Um modo de penitência é através da renúncia quaresmal, que consiste no dinheiro que cada católico junta durante a quaresma, como fruto das renúncias diárias que vai fazendo, em espírito de oração e conversão. Não se trata de um pagamento, de uma esmola, de um peditório ou de uma campanha de recolha de fundos; é o resultado do jejum que se faz, do que se iria gastar em coisas não necessárias, da austeridade que pauta a caminhada espiritual de cada sujeito.

A renúncia quaresmal de 2021, a favor do Serviço Diocesano da Pastoral da Saúde e da Caritas, serviu para aquisição de um ventilador ou suporte de vida para uma unidade de Saúde da Região e para acudir às solicitações mais prementes decorrentes dos efeitos indiretos da pandemia nos Açores, tendo rendido o total de 16.007,81 €. Obrigado em nome de todos os beneficiários.

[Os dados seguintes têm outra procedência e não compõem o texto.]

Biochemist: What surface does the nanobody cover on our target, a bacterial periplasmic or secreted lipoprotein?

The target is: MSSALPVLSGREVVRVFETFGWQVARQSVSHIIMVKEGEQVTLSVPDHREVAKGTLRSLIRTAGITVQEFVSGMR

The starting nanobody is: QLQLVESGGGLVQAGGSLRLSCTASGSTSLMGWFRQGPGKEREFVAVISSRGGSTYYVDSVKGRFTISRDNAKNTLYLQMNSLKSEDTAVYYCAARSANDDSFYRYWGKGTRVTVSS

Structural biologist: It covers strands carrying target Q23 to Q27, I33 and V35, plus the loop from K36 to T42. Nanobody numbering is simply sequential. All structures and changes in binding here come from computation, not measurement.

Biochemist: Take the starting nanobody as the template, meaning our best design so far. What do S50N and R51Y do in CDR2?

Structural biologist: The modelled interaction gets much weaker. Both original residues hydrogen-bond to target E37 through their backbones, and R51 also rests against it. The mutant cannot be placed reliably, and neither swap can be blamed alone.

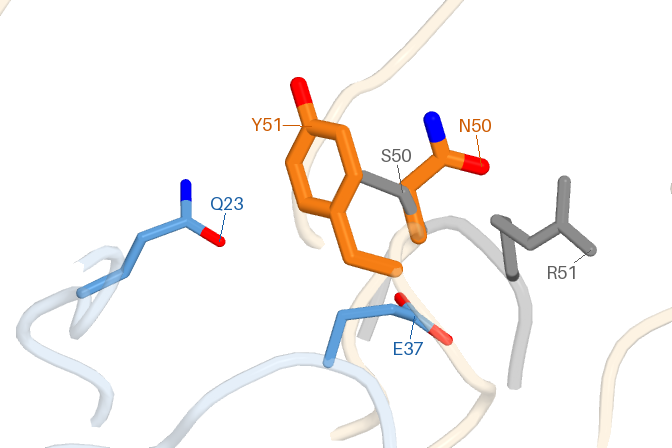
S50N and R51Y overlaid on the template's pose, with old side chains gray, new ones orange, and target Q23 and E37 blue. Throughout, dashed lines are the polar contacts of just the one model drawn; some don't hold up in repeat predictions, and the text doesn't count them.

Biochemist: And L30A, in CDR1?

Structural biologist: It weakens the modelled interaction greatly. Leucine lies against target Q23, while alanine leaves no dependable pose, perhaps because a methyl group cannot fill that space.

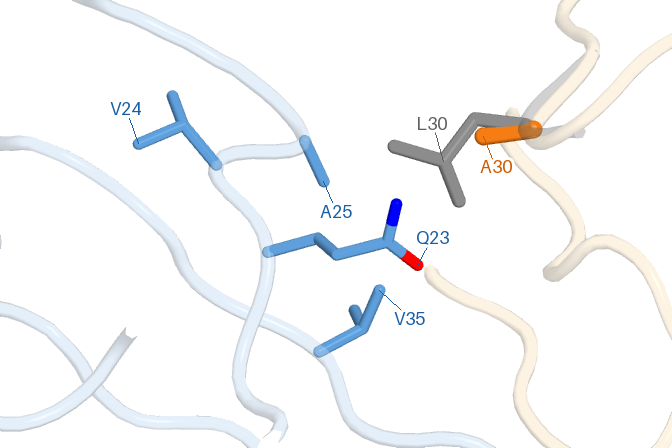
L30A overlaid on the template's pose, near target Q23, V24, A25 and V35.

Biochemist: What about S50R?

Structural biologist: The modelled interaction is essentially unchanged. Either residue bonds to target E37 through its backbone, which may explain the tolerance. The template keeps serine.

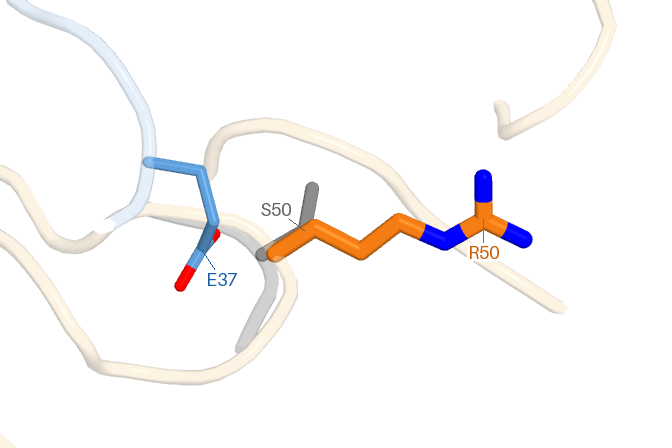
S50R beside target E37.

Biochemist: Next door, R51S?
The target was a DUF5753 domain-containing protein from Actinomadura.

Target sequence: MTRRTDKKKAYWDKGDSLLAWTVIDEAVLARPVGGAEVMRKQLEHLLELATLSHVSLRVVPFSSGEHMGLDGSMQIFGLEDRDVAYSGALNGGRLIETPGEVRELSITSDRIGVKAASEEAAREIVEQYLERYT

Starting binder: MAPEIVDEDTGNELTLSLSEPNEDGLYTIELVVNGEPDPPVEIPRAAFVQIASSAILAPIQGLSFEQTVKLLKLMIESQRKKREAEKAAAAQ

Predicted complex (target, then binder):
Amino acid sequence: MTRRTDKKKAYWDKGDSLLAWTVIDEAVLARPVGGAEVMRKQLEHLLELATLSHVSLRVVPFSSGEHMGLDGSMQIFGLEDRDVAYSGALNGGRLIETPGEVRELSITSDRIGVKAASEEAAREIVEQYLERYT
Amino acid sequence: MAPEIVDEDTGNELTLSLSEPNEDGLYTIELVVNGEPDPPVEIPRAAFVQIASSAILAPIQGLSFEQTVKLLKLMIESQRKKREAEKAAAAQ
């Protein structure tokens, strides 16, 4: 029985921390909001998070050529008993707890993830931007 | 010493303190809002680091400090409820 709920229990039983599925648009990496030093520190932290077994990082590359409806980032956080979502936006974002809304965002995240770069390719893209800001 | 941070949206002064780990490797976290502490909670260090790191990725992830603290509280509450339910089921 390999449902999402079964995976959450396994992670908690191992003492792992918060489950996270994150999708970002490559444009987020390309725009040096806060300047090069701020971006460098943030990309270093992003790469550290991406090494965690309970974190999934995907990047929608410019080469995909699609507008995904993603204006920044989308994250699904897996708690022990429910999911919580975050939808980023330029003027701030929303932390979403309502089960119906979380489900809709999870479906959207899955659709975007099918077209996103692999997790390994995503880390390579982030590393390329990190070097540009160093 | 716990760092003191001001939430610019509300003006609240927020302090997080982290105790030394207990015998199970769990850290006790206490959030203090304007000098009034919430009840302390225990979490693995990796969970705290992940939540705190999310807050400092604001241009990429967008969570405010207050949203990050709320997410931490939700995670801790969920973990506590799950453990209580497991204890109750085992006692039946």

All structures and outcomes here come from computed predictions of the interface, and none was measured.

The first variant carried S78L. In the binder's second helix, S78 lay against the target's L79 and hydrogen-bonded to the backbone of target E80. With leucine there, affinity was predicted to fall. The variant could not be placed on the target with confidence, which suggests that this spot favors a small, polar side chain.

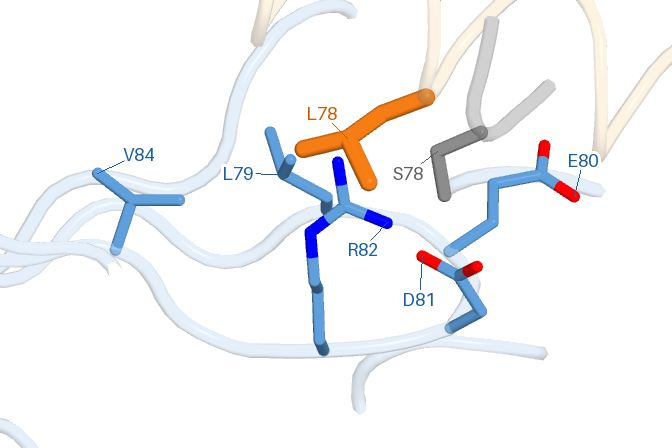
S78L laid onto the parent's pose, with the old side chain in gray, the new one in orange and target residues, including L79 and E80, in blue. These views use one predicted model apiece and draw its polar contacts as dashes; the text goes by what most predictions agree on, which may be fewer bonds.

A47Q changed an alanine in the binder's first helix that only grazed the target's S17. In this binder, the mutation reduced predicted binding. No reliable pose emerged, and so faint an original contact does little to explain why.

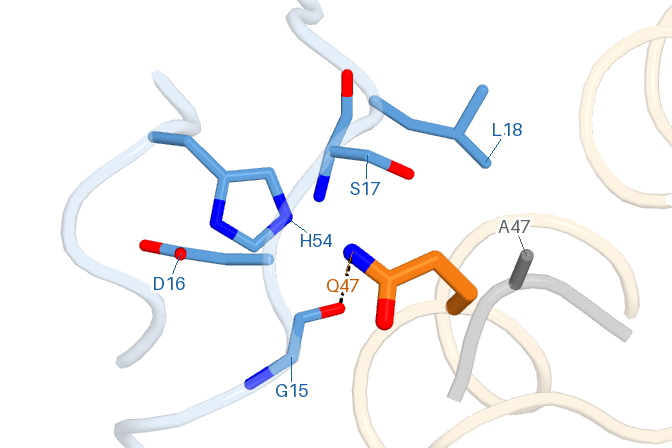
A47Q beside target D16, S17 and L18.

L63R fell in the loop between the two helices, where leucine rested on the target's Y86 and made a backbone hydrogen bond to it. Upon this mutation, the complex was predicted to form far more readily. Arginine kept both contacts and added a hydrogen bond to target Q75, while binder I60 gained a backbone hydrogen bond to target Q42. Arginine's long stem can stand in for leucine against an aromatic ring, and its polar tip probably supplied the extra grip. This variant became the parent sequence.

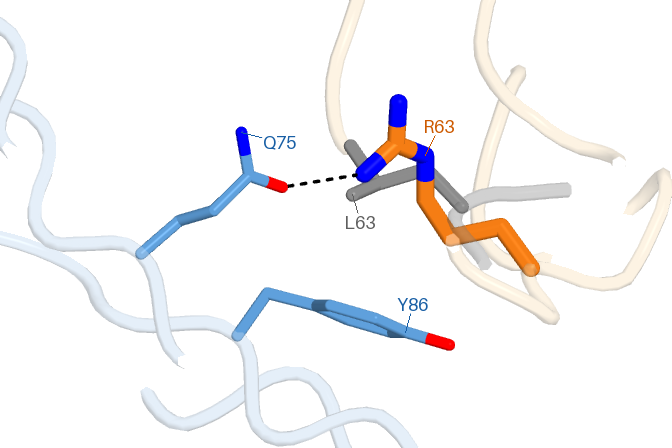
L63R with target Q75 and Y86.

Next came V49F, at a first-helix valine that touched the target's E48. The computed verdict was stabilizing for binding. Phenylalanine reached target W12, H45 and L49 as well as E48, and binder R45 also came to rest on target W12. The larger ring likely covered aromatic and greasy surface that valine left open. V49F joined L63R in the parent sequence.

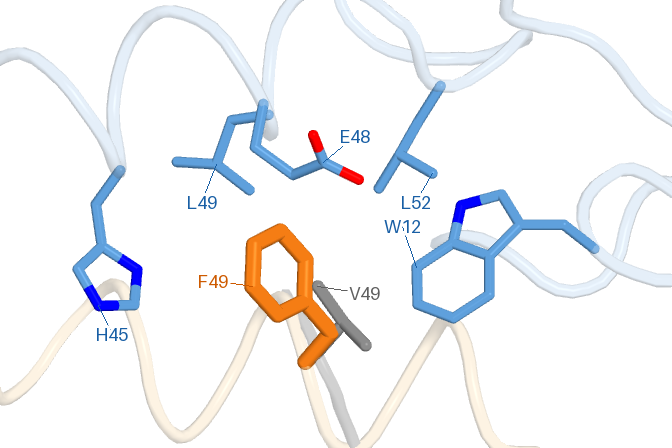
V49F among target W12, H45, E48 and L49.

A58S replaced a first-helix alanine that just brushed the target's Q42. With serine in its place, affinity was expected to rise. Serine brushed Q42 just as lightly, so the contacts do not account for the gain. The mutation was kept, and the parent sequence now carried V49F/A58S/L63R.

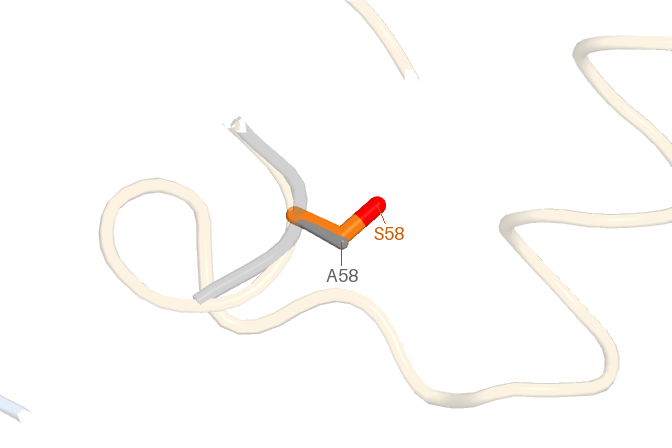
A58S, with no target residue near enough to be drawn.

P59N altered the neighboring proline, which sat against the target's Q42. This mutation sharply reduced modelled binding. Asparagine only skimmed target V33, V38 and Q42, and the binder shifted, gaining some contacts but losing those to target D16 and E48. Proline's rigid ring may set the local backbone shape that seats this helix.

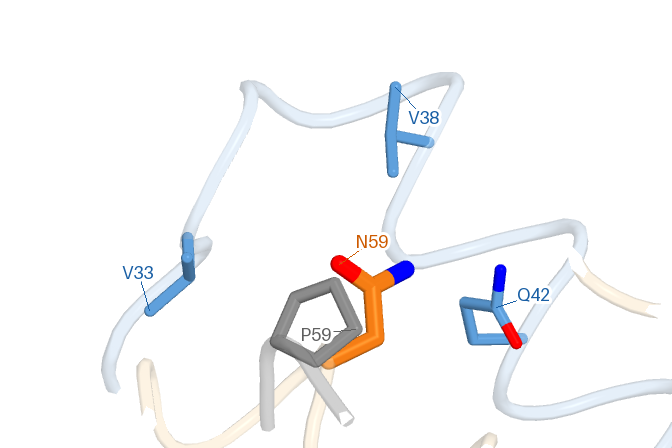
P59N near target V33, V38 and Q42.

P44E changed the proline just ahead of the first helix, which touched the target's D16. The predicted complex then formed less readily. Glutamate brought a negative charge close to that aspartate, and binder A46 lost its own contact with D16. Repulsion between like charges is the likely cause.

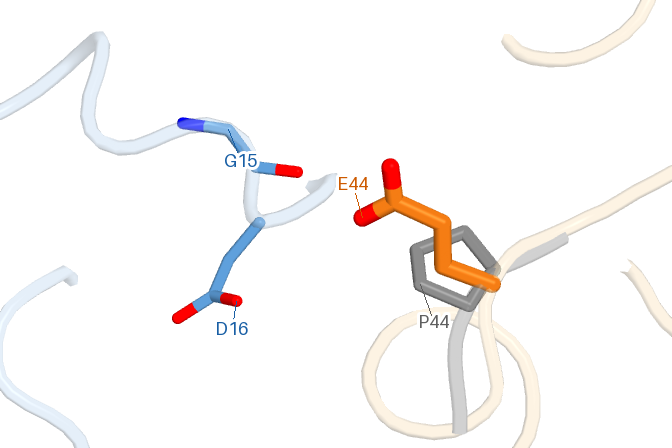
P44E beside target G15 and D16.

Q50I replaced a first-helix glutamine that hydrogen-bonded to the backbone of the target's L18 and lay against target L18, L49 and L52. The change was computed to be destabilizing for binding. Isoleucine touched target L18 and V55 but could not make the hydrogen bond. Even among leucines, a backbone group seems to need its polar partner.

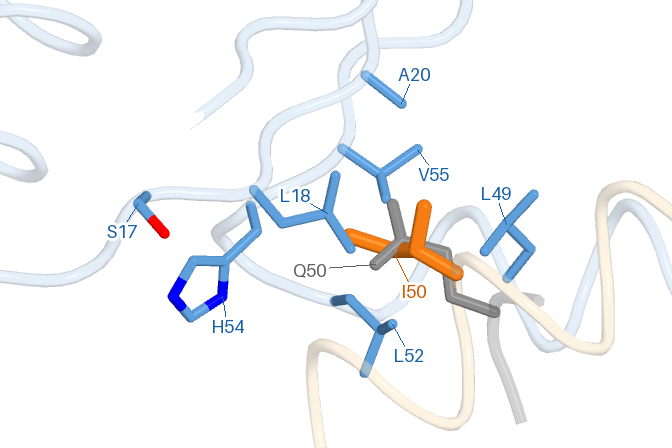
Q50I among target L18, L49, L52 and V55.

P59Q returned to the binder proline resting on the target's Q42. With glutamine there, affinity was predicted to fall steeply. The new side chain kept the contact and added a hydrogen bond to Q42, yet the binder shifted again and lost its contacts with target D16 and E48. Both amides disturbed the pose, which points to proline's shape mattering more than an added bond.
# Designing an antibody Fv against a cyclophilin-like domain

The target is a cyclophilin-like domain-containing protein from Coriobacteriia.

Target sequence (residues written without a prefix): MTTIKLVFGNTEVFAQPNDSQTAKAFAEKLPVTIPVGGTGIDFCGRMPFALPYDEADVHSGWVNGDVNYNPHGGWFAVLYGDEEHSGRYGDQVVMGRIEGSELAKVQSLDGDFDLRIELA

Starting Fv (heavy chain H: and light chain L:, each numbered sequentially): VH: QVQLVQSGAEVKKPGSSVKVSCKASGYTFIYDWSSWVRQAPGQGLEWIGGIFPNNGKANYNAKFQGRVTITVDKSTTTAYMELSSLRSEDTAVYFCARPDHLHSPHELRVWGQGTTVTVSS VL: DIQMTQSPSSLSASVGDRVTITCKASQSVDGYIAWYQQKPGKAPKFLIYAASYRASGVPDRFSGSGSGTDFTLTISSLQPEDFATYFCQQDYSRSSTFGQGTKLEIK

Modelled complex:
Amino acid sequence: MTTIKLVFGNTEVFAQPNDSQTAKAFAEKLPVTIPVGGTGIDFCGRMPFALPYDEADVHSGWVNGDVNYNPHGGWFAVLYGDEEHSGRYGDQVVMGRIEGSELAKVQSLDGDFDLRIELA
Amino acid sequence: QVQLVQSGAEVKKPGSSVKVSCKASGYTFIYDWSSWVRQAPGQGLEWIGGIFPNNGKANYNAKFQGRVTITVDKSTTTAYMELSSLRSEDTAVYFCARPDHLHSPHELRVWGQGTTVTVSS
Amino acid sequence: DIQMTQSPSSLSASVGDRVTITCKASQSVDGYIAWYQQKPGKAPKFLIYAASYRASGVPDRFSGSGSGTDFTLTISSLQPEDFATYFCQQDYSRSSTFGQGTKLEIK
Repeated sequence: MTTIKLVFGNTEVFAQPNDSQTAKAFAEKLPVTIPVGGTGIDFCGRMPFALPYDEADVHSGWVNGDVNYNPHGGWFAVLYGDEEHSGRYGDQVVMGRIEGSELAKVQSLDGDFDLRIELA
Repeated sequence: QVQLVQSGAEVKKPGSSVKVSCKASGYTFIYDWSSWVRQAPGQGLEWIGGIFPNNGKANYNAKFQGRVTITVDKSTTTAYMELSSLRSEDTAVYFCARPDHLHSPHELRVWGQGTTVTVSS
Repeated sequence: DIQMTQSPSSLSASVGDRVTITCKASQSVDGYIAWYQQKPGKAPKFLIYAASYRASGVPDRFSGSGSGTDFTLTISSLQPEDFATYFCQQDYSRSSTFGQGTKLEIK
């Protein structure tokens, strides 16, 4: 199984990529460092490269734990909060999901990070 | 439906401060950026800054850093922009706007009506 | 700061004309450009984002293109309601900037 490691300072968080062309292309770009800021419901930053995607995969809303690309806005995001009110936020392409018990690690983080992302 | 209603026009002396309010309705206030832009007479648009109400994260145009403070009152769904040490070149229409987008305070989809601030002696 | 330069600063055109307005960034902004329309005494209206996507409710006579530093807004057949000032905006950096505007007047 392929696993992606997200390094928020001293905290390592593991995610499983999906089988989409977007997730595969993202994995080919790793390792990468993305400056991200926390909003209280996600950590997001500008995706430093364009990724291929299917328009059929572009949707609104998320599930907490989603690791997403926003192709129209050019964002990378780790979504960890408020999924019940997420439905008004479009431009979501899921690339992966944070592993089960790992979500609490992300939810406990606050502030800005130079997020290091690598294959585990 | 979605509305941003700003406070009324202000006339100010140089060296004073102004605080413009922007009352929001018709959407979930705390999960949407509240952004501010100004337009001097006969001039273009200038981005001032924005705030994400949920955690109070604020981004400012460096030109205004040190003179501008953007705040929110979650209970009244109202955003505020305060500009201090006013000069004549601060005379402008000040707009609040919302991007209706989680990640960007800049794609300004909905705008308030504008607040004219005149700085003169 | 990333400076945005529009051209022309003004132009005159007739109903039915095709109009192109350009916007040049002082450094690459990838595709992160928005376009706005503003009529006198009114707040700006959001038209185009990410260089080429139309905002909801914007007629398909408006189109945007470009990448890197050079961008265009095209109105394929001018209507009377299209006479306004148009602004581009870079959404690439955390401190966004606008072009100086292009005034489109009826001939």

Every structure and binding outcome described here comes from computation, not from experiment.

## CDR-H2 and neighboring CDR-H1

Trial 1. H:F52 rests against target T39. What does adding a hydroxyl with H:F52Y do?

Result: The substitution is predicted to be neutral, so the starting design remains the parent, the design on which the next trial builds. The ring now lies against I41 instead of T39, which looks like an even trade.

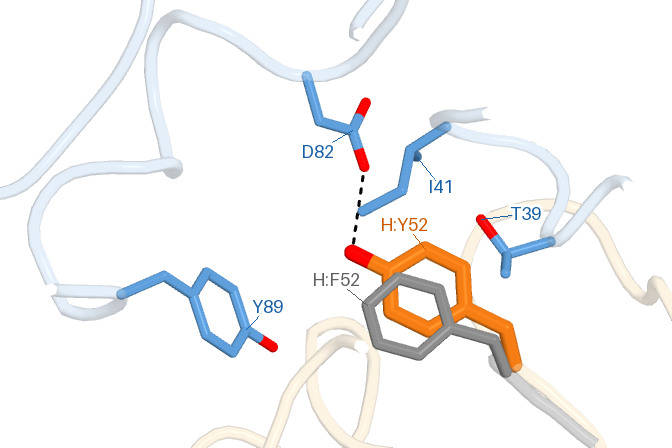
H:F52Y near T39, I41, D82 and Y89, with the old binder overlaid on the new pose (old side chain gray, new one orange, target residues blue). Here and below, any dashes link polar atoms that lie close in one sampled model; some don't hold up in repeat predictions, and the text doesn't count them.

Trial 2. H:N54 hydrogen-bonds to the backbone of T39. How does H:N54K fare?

Decidimos entregar o resultado das nossas renúncias quaresmais deste ano, entre a quarta feira de cinzas e a quinta feira santa (de 2 de março a 14 de abril), a São Tomé e Príncipe, como socorro a uma situação de pobreza agravada pela pandemia, dado o forte apelo do bispo desta diocese lusófona, insular e irmã.

Como marcas deste percurso, não omitamos o sinal das cinzas, que nos lembra sermos terra e filhos: «arrependei-vos e acreditai no evangelho»; o sinal da via-sacra, o sinal do lausperene ou das «24 Horas para o Senhor», o sinal da Caritas, o sinal dos sacramentos da cura: o da reconciliação para os pecadores e o da unção dos enfermos para os doentes e debilitados, até podermos chegar à celebração dos sinais sacramentais do Batismo e da Eucaristia, como viático dos peregrinos. Ficam por realizar este ano dois sinais expressivos: as procissões penitenciais e as romarias quaresmais, que se crê estas terem surgido há 500 anos, aquando da destruição vulcânica de Vila Franca do Campo em 1522.

Pelo caminho, da encarnação e da cruz, celebremos a Páscoa do Ressuscitado, d’Aquele que nos dá o Espírito Santo, que entre nós é materializado em pão, carne e vinho, tal sinal da paz, alegria e abundância, anunciando a globalização dos novos céus e da nova terra, que já intuímos e avistamos ao longe.